Что же касается другой половины – той, которая выражала Аши – свежего салата нимиру не напоминала она и в самой малейшей степени, будучи совершенно законченной. Мичи, полагая подобную завершенность далекой своей целью, часто задумывался: какова она, и на что похожа – и вот, наконец, получил возможность в буквальном смысле отведать ее на вкус.
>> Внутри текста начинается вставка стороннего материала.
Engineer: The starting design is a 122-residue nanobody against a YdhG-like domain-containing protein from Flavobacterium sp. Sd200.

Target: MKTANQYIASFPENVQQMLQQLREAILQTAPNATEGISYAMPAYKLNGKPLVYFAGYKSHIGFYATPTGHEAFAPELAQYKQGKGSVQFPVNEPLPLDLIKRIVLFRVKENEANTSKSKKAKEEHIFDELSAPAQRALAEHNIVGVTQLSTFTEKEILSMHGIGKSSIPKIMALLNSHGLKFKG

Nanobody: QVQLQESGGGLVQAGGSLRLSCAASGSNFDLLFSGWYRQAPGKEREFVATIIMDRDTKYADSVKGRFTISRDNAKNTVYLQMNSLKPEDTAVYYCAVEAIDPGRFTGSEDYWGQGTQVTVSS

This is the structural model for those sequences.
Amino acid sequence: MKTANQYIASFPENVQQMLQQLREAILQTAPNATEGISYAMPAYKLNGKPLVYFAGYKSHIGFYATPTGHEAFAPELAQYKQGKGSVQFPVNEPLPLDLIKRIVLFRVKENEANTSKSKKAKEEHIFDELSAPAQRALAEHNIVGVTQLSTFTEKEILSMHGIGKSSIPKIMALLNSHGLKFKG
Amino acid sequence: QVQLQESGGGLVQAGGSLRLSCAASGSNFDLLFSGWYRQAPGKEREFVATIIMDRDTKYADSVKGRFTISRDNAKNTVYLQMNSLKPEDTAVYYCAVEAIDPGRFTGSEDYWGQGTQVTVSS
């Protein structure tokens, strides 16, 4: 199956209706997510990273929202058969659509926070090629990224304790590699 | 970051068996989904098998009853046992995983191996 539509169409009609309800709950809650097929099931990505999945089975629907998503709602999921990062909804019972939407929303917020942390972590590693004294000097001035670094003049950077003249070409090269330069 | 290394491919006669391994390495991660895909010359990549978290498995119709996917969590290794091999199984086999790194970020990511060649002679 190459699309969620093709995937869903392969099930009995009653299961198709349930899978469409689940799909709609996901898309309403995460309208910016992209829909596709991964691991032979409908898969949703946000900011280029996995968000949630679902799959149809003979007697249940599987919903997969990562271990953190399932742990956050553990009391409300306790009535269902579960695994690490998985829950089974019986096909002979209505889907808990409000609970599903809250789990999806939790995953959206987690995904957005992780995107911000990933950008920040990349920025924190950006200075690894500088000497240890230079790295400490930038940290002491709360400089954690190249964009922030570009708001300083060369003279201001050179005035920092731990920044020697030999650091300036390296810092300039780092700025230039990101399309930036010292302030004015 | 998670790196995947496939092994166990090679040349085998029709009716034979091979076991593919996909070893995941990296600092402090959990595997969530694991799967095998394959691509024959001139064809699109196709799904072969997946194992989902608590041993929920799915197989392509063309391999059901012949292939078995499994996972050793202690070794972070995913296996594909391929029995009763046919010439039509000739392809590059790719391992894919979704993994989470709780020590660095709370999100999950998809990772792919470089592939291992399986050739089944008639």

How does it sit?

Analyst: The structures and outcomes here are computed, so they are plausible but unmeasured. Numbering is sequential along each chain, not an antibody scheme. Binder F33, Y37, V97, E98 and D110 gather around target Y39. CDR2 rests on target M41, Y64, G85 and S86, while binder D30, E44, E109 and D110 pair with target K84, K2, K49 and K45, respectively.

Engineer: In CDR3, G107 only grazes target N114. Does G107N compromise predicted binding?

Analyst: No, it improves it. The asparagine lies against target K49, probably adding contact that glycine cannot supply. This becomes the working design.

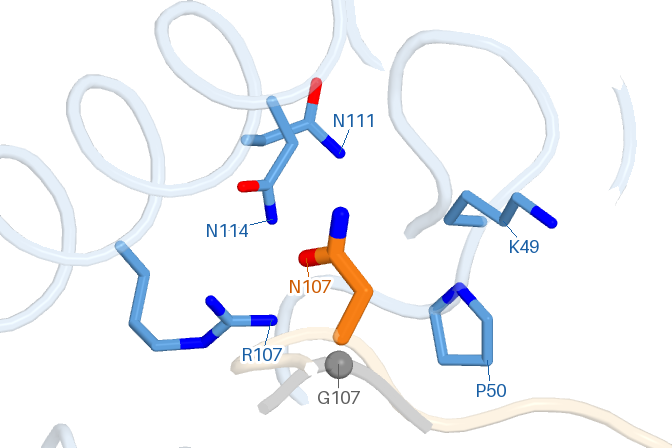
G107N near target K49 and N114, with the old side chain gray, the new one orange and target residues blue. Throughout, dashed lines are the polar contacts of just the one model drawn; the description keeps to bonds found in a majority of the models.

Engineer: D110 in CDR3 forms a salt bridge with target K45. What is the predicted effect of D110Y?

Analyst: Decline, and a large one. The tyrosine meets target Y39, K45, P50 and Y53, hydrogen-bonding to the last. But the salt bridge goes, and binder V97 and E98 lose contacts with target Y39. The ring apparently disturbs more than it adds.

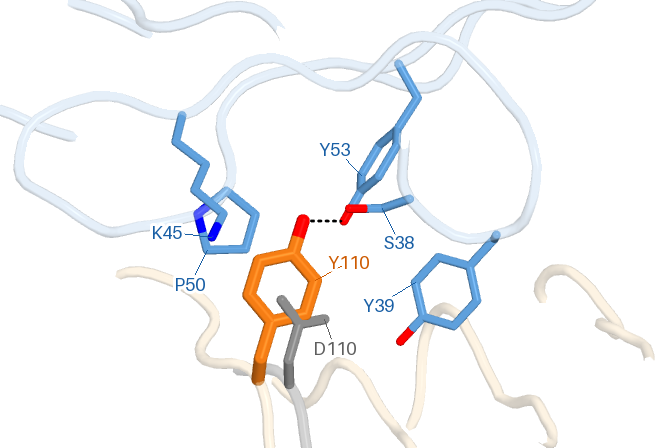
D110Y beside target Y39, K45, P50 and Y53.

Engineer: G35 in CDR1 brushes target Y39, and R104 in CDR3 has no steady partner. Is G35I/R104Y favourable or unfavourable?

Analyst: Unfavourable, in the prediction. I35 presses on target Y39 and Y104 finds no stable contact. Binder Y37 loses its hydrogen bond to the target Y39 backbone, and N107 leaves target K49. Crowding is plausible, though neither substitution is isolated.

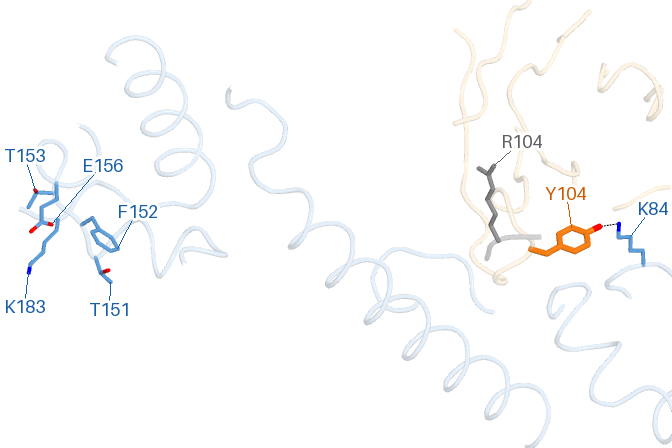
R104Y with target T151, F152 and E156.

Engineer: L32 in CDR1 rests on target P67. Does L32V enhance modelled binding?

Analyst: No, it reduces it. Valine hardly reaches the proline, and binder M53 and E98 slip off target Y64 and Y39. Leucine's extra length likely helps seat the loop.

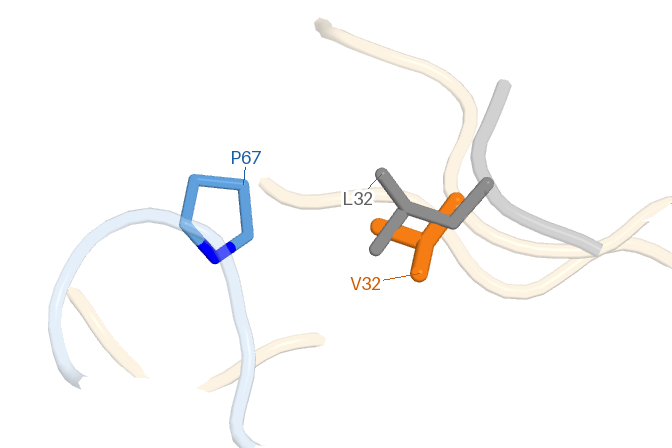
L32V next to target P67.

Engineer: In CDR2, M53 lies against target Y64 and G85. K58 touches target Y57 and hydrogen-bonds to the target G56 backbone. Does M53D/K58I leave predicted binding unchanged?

Завзятый охотник до всяческих редкостей, Мичи легко узнал это чувство, знакомое по наиболее удачным его набегам на лавки старьевщиков: точно так же ощущал он себя, когда среди великого множества разнообразных предметов встречалась ему вещь особая – не самая непременно красивая, не обязательно драгоценная, изысканная или уж очень древняя, но, так или иначе, обладающая неким невыразимым качеством, определить которое иначе, как совершенство, Мичи не мог. В такие моменты у него всякий раз перехватывало дыхание: волна трепета, восхищения, изумления, радости узнавания поднималась в нем, окатывала с ног до головы, захлестывала и, схлынув, оставляла, растерянного и ошеломленного – легкую добычу для наблюдательного и предприимчивого торговца. Со временем Мичи, чья платежеспособность безнадежно отставала от эстетического чутья, научился ни единым словом, ни намеком, ни жестом не выдавать истинного своего состояния – что, очевидно, сберегло ему немалое количество серебра. Он до сих пор не мог сдержать улыбки, вспоминая, как выторговал за пару монет столь им любимый джуми. Кроме того, узнал он о совершенстве еще кое-что: порою, держа в руках вещь явно особенную, испытывая то самое, волшебное, знакомое уже чувство, он вдруг – неожиданно для себя – понимал, что предмет этот, по той или иной причине, не был ему предназначен – сколь бы ни был он удивительным, как бы определенно не ощущались подлинные его красота или ценность. И так же, как выбирал правильные, настоящие вещи среди множества безделушек – всматриваясь, прикасаясь, вдумчиво как бы взвешивая – Мичи и между ними учился искать свои, составлявшие с жизнью его гармоничное целое, связанные с его внутренней сущностью нитями таинственного сродства; приучился и спокойно откладывать остальные – возвращать торговцу, насладившись сполна самим уже прикосновением к совершенству, радуясь и просто существованию, присутствию его в мире, и собственной способности узнавать его, отличать, почти уже безошибочной.